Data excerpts
┌──
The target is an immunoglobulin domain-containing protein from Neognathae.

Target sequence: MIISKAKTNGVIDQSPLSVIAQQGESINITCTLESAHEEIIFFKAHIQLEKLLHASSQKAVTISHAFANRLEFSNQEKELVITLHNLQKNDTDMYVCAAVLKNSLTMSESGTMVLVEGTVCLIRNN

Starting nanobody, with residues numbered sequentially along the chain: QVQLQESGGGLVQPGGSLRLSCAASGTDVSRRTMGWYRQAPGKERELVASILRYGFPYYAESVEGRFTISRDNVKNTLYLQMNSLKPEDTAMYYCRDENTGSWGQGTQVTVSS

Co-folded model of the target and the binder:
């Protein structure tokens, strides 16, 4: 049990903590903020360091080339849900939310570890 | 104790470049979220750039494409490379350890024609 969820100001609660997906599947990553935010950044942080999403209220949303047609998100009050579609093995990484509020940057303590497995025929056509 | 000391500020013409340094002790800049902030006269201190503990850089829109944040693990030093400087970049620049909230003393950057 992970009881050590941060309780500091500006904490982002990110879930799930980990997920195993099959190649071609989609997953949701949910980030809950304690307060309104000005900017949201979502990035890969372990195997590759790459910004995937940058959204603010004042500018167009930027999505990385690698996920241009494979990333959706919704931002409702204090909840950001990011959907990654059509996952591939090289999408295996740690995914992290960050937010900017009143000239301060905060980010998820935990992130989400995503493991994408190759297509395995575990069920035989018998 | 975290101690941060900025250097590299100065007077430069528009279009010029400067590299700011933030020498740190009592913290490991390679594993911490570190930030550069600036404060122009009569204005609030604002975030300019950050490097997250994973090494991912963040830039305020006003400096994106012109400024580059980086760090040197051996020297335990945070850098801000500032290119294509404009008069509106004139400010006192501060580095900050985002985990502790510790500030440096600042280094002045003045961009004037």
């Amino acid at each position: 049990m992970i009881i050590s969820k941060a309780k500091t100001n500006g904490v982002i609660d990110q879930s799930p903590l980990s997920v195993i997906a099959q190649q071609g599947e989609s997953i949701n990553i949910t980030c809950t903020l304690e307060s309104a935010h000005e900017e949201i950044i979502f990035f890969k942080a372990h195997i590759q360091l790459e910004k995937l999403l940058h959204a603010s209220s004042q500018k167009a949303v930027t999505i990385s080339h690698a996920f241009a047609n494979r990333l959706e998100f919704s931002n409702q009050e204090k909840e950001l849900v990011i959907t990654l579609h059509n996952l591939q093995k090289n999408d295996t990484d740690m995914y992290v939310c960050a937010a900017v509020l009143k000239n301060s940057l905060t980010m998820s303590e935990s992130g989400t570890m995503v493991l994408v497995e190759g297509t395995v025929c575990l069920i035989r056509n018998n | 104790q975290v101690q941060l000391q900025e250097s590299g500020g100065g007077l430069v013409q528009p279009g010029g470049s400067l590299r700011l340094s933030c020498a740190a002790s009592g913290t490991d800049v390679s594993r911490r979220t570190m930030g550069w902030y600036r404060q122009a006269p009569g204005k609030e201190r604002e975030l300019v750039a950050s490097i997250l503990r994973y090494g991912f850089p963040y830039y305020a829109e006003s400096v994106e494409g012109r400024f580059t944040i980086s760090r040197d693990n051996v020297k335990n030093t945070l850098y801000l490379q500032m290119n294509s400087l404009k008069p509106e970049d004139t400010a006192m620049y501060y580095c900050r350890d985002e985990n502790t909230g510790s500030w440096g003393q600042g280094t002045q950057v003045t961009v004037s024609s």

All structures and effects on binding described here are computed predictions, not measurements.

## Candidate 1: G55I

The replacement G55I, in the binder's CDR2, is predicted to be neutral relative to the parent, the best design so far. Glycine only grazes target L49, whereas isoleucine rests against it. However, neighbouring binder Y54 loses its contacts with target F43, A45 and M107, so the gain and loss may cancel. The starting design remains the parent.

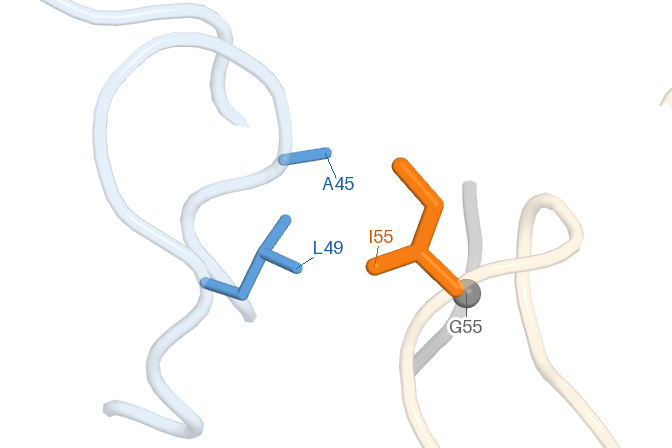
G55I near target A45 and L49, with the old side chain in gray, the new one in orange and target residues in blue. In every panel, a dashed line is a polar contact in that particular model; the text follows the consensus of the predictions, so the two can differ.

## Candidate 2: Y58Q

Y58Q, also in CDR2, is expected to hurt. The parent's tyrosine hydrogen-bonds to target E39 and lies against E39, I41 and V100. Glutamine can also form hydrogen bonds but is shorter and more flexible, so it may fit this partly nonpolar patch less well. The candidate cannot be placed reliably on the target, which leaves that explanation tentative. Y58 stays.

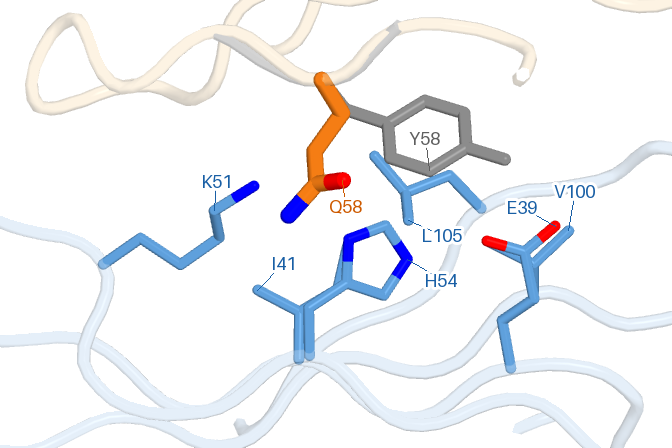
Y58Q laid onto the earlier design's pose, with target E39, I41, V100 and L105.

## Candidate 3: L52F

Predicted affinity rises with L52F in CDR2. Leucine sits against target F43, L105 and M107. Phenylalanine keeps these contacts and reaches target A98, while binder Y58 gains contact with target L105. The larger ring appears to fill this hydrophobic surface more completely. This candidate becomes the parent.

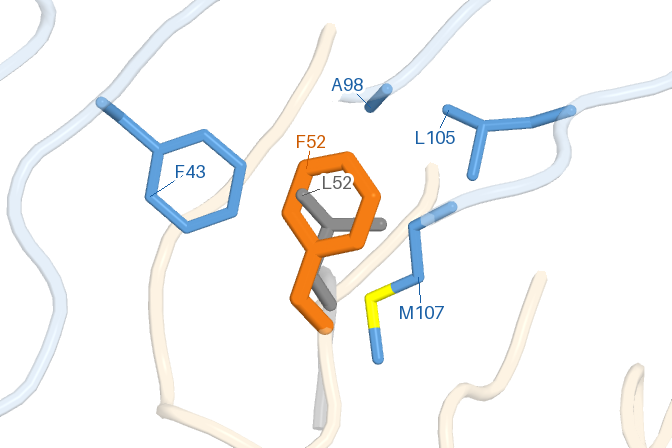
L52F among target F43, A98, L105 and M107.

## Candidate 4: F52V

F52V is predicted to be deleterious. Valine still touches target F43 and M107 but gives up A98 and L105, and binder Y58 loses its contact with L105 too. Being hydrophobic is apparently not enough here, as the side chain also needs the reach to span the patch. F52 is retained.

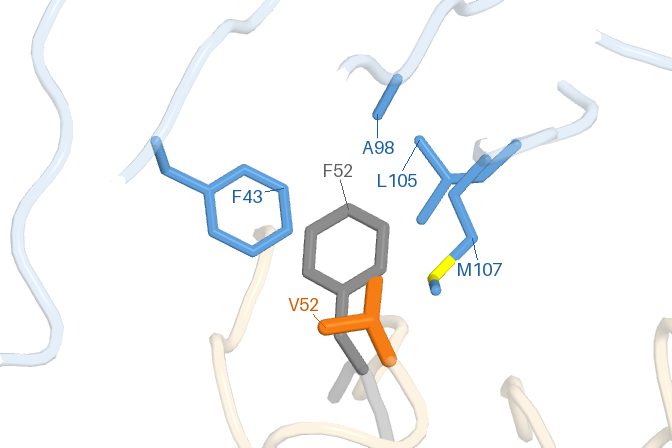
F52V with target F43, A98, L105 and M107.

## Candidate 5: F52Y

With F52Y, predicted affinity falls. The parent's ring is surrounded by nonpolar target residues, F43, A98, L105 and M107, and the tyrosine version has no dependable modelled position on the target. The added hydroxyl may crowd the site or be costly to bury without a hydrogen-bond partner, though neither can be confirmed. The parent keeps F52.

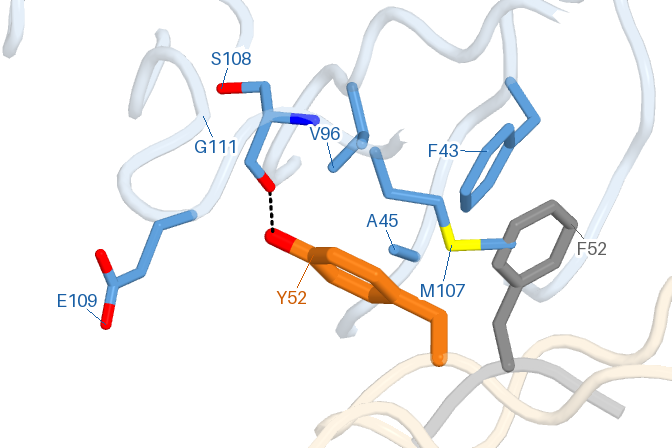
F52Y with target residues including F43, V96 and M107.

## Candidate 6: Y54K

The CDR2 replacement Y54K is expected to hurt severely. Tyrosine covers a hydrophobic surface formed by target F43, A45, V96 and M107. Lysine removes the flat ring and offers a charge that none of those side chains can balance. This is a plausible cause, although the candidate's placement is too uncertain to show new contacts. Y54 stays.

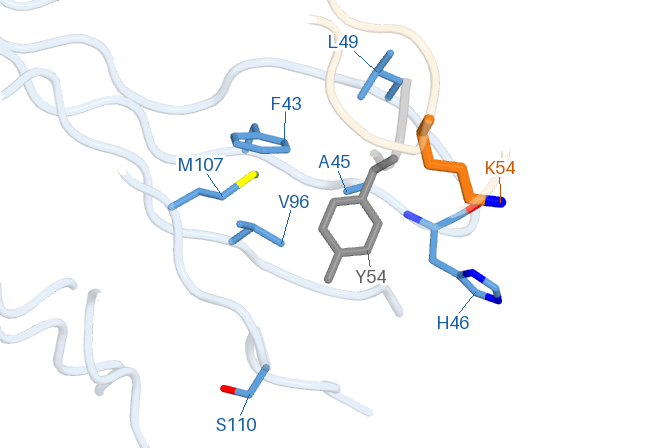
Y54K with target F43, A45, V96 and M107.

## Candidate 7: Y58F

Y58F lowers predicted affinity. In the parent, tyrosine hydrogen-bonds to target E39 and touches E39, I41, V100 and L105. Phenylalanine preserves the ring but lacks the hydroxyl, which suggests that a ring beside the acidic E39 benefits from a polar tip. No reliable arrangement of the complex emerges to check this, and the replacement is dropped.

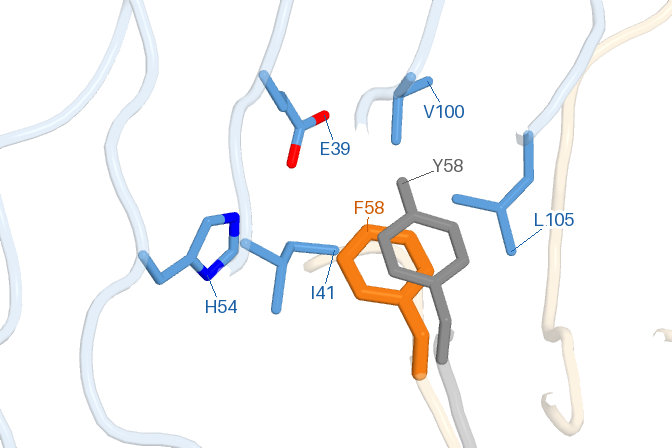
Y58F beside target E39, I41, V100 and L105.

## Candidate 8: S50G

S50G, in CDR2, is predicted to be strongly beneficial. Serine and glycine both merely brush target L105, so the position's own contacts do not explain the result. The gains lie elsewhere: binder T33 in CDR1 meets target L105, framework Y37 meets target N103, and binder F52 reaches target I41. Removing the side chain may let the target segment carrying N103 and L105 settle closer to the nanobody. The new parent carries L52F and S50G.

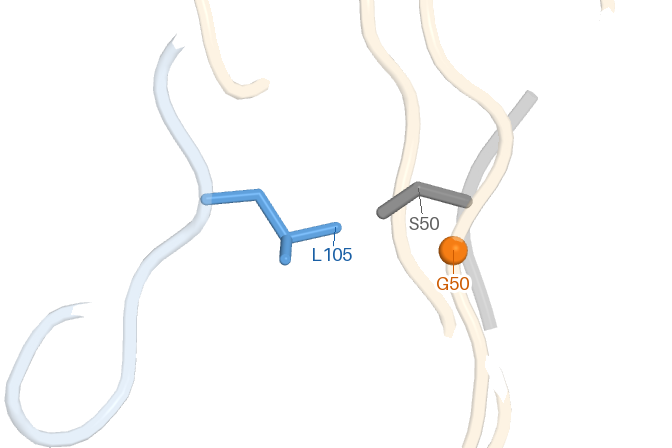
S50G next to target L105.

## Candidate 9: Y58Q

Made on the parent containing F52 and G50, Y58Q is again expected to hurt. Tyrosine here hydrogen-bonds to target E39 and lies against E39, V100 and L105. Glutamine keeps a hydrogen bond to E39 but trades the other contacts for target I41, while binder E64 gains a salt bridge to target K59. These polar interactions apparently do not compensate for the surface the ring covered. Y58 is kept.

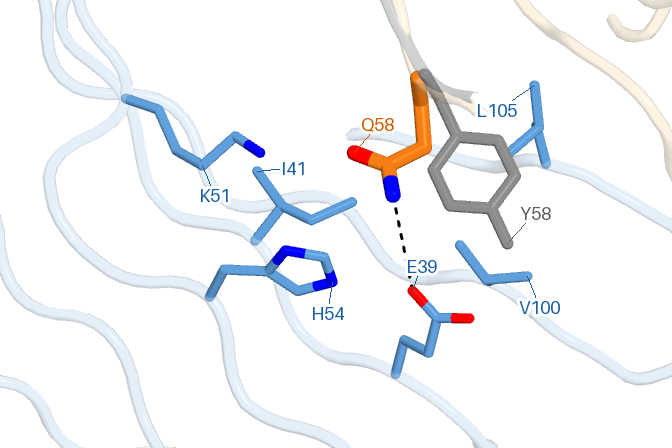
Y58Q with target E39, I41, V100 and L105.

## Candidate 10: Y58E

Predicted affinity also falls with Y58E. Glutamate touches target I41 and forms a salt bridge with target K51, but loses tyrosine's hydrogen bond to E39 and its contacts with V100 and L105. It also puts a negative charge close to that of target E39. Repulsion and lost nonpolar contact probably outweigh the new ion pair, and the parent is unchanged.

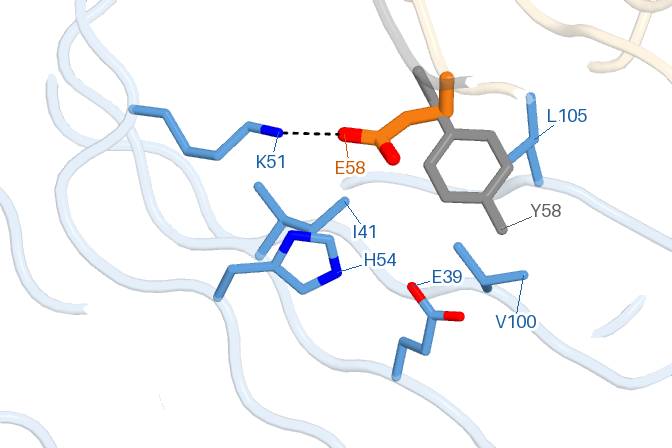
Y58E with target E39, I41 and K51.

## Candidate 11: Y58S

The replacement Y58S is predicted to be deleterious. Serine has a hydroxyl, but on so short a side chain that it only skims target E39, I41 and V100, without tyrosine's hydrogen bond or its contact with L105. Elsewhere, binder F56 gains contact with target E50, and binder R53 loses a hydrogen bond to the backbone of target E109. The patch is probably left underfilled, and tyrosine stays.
└──
§ YOUR ASSIGNMENT: Exact copy, no pictures. Write out the lines in the entries above, starting with the line with "Y58Q with target E39, I41, V100 and L105." and going on through the line with "Y58E with target E39, I41 and K51.", keeping both.

§ ANSWER SPACE:
Y58Q with target E39, I41, V100 and L105.

## Candidate 10: Y58E

Predicted affinity also falls with Y58E. Glutamate touches target I41 and forms a salt bridge with target K51, but loses tyrosine's hydrogen bond to E39 and its contacts with V100 and L105. It also puts a negative charge close to that of target E39. Repulsion and lost nonpolar contact probably outweigh the new ion pair, and the parent is unchanged.

Y58E with target E39, I41 and K51.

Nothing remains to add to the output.